Montag, 2. Oktober 2017

Warum steigen die Löhne nicht?


Die Arbeitsmärkte in vielen fortgeschrittenen Volkswirtschaften haben sich in den vergangenen drei Jahren erheblich erholt. 

Trotz der sinkenden Arbeitslosenquoten bleibt aber das Lohnwachstum gedämpft.
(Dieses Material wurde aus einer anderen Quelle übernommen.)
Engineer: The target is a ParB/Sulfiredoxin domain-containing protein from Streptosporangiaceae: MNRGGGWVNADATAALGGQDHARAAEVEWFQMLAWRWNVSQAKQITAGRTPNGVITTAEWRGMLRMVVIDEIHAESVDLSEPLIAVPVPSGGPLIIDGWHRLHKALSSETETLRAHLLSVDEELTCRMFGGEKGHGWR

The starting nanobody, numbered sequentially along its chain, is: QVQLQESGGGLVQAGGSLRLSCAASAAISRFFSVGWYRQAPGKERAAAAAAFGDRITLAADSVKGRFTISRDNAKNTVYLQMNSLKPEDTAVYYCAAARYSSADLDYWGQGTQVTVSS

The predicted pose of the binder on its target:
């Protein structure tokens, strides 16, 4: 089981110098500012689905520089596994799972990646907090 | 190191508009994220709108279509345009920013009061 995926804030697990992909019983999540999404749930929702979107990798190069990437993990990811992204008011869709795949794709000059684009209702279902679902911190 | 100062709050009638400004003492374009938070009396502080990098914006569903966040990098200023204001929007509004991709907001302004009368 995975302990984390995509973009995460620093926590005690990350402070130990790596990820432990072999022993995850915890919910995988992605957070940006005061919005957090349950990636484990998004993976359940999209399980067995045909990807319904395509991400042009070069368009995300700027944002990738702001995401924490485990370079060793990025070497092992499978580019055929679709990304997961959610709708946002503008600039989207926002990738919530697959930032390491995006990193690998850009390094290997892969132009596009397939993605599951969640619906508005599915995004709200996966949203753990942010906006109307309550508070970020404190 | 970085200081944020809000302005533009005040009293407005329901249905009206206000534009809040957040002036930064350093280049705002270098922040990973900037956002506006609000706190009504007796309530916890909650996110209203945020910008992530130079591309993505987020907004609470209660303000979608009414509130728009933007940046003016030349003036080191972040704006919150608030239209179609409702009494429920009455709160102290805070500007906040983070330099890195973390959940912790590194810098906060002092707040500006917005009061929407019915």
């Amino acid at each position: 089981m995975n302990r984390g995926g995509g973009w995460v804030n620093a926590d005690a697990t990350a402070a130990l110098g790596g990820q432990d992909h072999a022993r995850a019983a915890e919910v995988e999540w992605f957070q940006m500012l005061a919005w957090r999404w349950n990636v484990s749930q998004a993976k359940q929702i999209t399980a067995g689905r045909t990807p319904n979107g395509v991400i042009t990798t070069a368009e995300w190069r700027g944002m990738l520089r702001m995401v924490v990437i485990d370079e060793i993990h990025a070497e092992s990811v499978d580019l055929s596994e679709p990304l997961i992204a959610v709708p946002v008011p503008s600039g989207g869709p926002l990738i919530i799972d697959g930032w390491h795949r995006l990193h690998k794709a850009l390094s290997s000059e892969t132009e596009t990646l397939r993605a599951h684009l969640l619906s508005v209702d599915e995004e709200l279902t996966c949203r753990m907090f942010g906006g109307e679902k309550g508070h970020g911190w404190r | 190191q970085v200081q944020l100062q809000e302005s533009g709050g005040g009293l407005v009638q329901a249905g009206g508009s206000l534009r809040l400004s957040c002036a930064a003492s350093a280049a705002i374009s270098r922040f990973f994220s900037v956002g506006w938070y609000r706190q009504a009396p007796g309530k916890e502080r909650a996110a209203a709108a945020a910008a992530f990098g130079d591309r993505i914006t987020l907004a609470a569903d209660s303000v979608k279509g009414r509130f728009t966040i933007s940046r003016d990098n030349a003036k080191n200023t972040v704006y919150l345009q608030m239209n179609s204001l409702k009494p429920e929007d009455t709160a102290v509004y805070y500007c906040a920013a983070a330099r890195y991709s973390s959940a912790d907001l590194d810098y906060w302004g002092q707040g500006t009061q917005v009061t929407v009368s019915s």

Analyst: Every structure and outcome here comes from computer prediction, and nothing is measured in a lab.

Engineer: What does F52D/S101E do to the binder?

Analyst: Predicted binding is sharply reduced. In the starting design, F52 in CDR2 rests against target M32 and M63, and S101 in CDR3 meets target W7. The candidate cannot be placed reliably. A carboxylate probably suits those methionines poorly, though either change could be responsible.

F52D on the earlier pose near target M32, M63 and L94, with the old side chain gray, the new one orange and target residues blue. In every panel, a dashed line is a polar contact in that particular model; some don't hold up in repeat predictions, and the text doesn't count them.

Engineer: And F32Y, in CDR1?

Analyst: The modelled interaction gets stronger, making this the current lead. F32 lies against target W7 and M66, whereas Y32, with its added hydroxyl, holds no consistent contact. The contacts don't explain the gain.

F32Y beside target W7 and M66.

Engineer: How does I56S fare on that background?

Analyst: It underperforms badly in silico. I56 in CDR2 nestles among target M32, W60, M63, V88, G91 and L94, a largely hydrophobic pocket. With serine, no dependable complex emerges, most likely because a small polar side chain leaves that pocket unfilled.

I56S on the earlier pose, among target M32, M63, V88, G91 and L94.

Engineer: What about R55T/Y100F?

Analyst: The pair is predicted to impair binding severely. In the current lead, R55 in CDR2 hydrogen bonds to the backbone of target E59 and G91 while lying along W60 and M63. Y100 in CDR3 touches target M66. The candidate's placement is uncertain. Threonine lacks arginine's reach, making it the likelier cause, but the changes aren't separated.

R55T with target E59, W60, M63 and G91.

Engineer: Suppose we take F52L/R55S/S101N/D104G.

Warum führt die höhere Nachfrage nach Arbeitnehmern nicht zu einem Anstieg der Löhne?

Das ist die Frage, auf die der IWF im Abschnitt 2 des kürzlich vorgelegten „World Economic Outlook, Oct 2017” eine Antwort sucht.

Die Verfasser der Analyse betonen, dass es nicht nur aus makroökonomischer Sicht wichtig ist, die Abkopplung zwischen Arbeitslosigkeit und Löhne zu verstehen, sondern auch aus der Perspektive, die Einkommensungleichheit zu reduzieren und die Arbeitsplatzsicherheit zu verbessern.
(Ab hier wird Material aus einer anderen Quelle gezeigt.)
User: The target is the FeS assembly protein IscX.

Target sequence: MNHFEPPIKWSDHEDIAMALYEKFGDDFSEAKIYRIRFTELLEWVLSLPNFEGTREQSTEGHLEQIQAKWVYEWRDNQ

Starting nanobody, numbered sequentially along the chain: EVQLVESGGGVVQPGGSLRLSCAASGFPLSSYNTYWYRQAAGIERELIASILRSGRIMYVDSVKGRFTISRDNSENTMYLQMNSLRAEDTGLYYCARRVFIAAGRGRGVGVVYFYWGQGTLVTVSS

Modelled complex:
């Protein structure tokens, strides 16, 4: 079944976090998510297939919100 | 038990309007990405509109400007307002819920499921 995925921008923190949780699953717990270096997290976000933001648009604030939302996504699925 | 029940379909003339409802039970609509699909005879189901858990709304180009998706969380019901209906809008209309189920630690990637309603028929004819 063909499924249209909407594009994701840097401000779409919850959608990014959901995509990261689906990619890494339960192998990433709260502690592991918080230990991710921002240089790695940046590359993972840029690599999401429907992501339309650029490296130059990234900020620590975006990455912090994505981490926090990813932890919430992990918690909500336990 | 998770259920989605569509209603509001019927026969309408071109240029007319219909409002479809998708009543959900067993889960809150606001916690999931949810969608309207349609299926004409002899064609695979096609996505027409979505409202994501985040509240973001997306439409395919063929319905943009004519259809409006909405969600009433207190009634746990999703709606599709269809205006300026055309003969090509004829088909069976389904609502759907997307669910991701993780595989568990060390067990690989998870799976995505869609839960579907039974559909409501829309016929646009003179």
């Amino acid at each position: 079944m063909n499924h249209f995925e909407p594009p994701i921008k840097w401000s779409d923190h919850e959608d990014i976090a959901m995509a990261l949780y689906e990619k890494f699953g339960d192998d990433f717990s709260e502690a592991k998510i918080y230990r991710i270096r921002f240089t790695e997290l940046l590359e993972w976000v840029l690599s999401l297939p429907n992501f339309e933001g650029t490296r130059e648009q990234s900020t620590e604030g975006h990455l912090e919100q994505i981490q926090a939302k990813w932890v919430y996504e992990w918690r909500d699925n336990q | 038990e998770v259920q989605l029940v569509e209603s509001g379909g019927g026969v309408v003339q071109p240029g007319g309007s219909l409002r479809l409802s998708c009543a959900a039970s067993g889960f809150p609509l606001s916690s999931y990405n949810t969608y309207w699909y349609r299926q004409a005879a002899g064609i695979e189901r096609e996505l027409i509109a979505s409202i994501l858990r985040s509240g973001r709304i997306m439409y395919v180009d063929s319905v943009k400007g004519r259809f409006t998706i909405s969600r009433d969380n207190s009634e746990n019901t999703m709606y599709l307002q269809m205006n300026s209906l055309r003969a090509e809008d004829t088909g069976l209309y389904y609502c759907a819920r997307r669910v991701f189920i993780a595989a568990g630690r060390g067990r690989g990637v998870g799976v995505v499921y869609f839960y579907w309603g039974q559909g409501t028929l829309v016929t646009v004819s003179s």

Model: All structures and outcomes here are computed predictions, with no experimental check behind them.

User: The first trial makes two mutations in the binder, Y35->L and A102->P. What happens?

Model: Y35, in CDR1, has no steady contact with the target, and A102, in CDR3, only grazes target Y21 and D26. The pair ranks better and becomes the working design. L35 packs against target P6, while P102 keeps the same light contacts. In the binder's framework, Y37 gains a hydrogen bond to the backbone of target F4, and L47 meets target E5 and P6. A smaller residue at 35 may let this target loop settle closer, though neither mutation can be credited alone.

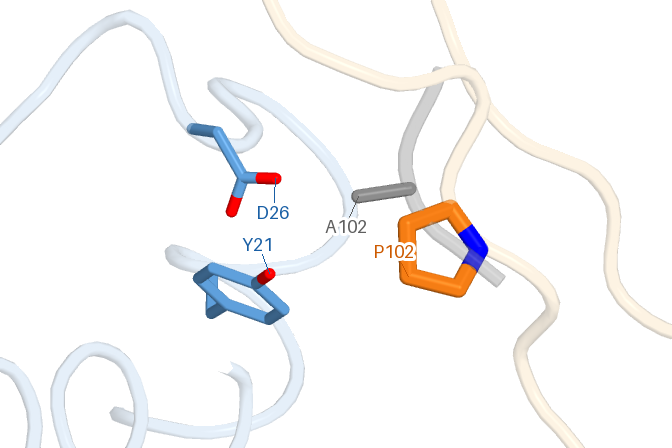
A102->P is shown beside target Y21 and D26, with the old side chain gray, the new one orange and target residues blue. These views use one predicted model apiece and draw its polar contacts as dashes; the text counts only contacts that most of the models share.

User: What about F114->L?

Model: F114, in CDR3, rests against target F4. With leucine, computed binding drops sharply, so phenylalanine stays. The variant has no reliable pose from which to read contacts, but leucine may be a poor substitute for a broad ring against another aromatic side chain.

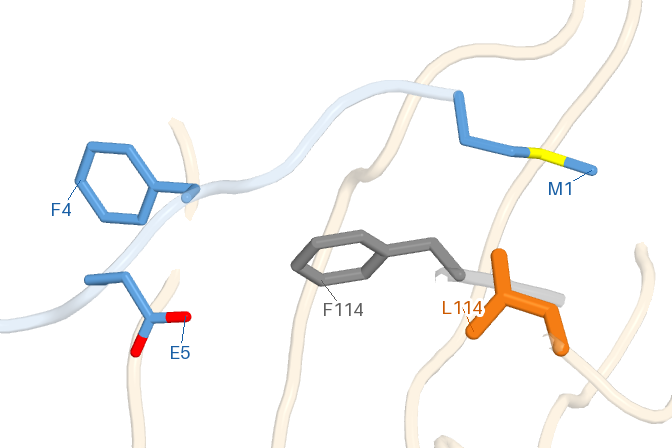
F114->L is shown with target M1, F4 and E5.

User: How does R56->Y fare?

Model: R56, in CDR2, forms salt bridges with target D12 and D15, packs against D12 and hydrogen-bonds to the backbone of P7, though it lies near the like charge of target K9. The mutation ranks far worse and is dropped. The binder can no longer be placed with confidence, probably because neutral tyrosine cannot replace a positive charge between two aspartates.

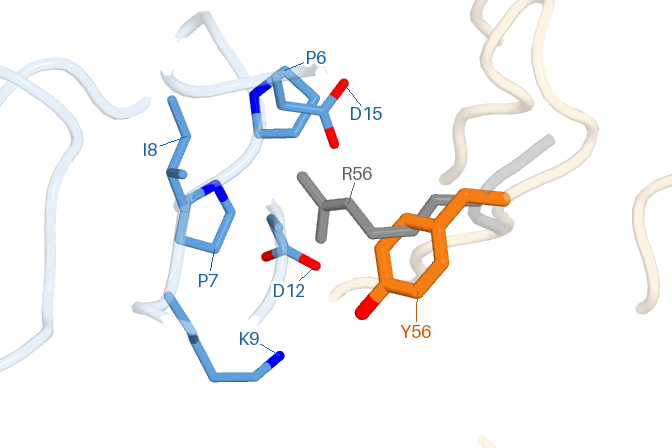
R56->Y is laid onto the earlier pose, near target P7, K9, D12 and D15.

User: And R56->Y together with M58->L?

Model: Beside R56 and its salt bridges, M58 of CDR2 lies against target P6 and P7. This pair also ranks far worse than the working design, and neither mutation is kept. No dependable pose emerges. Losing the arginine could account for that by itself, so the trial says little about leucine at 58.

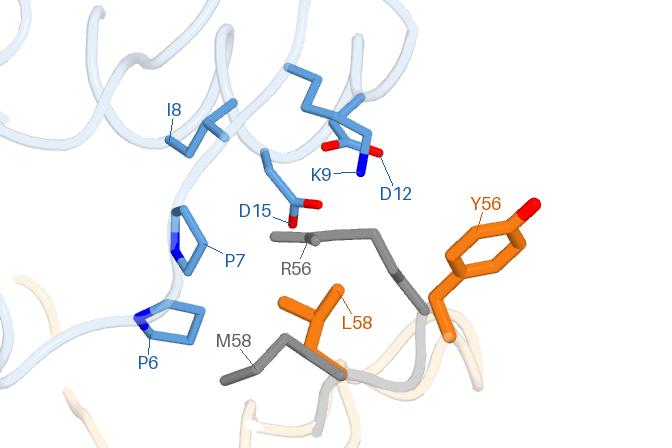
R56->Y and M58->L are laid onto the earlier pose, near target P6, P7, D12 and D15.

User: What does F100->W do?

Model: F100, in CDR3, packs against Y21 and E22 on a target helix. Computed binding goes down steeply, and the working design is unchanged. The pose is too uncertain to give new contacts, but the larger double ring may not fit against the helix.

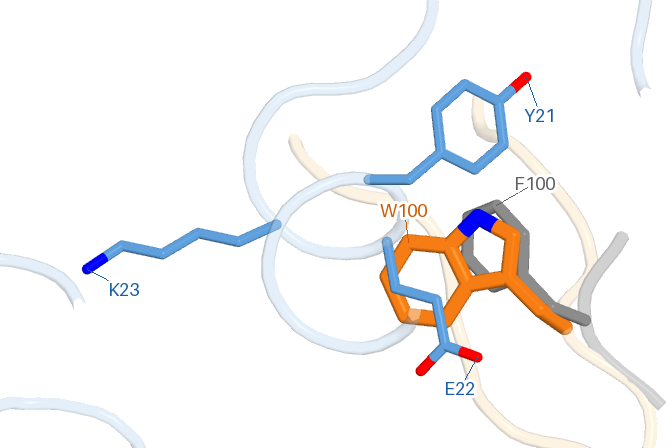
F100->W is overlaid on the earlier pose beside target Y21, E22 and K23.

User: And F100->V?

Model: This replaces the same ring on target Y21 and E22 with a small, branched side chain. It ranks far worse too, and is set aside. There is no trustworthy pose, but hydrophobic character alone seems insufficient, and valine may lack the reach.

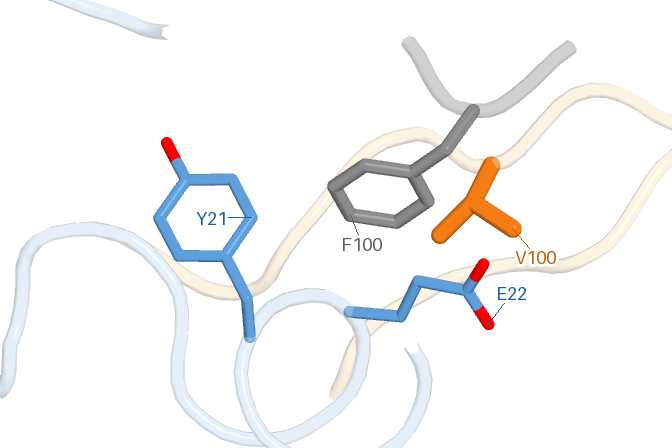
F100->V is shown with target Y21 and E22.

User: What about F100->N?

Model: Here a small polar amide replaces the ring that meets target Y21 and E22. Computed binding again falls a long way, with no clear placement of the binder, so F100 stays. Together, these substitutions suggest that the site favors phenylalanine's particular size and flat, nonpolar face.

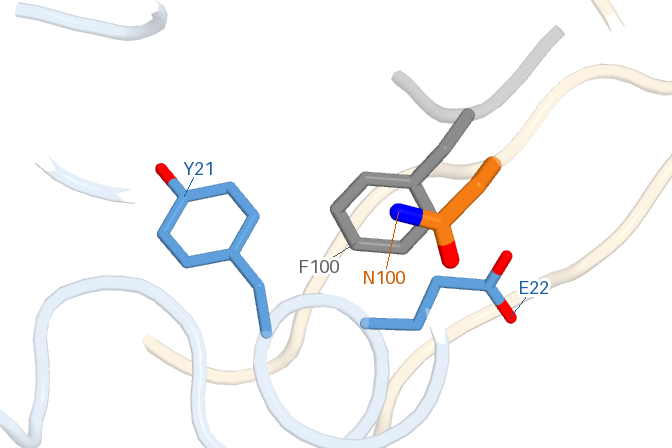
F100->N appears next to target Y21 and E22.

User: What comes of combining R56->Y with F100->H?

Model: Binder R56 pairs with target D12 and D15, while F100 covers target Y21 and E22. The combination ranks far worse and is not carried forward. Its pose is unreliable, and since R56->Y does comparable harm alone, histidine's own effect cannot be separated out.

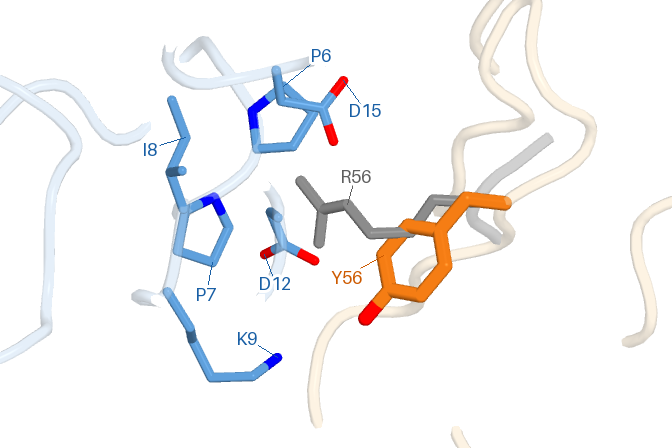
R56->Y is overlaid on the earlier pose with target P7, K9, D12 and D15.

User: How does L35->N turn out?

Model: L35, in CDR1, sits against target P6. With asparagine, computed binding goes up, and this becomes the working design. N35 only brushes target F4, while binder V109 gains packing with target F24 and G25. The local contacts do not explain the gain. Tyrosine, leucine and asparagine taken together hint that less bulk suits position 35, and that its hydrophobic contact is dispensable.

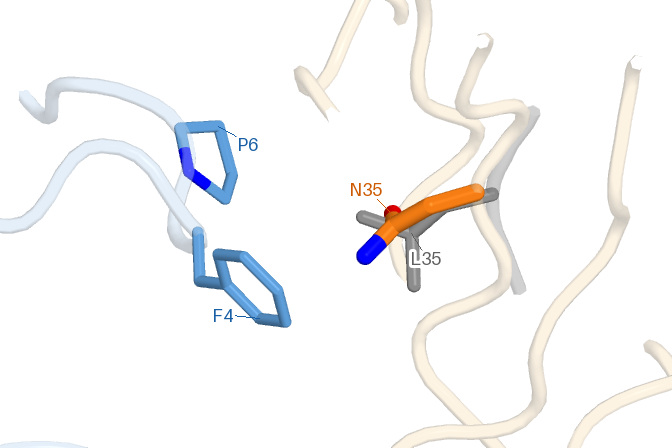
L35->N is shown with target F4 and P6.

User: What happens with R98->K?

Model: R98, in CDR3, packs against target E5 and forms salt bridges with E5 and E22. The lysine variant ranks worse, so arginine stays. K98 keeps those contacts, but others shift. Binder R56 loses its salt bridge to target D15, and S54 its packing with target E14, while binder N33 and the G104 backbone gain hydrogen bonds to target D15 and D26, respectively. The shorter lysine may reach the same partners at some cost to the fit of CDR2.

Es gibt dabei sowohl zyklische als auch strukturelle Faktoren, die zu nennen sind:

Ein wichtiger zyklischer Faktor sei die Unterauslastung der Arbeitsmärkte („labor market slack“). Das Angebot an Arbeit übersteige immer noch die Nachfrage nach Arbeit, so der IWF.
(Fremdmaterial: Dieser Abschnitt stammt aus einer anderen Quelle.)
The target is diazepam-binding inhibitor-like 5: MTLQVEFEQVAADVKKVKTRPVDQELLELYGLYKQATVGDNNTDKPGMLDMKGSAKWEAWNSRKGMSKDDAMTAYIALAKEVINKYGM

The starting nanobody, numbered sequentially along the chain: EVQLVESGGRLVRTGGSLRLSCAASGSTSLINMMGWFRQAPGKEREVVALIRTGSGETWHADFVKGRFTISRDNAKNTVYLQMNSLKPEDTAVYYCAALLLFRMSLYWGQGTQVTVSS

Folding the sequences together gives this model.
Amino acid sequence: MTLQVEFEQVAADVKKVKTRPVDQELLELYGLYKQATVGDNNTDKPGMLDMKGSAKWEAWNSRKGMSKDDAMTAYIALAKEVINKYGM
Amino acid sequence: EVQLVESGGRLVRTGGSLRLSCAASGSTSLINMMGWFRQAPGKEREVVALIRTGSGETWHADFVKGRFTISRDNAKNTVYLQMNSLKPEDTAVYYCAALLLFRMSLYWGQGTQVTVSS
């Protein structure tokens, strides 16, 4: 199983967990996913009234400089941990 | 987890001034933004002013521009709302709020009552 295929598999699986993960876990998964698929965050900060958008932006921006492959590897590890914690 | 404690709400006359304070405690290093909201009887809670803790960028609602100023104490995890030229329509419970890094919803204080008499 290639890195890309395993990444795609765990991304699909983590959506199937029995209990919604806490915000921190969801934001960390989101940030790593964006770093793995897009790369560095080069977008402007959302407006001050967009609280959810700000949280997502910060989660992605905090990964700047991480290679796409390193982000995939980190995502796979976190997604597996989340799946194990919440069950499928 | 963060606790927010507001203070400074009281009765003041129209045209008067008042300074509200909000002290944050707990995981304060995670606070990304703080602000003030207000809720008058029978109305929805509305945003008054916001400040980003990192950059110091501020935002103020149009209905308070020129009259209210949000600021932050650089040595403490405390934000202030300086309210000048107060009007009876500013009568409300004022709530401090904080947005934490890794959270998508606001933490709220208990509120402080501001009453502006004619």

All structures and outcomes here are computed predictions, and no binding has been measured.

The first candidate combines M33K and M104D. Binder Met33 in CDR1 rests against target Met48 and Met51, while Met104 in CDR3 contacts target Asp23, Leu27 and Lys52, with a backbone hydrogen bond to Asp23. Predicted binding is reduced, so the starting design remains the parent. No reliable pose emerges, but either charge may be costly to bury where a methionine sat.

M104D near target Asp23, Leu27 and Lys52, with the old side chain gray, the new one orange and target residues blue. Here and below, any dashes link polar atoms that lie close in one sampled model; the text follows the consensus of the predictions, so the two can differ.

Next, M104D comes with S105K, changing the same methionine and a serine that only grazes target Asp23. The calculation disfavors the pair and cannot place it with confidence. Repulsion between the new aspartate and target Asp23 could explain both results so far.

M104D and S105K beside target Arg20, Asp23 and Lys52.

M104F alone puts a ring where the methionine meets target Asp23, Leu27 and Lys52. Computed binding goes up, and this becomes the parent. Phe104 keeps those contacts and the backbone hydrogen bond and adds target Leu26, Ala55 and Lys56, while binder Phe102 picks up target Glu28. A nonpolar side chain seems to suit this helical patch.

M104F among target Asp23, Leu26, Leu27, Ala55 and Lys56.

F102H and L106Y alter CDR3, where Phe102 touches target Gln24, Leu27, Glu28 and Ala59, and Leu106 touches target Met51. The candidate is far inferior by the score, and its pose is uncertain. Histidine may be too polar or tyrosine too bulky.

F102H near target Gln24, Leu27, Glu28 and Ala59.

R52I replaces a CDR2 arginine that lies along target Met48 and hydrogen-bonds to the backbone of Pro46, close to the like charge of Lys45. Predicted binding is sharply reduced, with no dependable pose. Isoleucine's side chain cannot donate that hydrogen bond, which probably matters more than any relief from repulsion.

Der Bericht unterstreicht insbesondere, dass es wichtig ist, zu erkennen, dass die Arbeitslosenquote nicht mehr so bezeichnend für den Arbeitsmarkt ist, wie sie bisher gewesen ist.

Die Arbeitsstunden beispielsweise seien weiter rückläufig, was den Trend, der vor der Great Recession begonnen hat, verlängere. 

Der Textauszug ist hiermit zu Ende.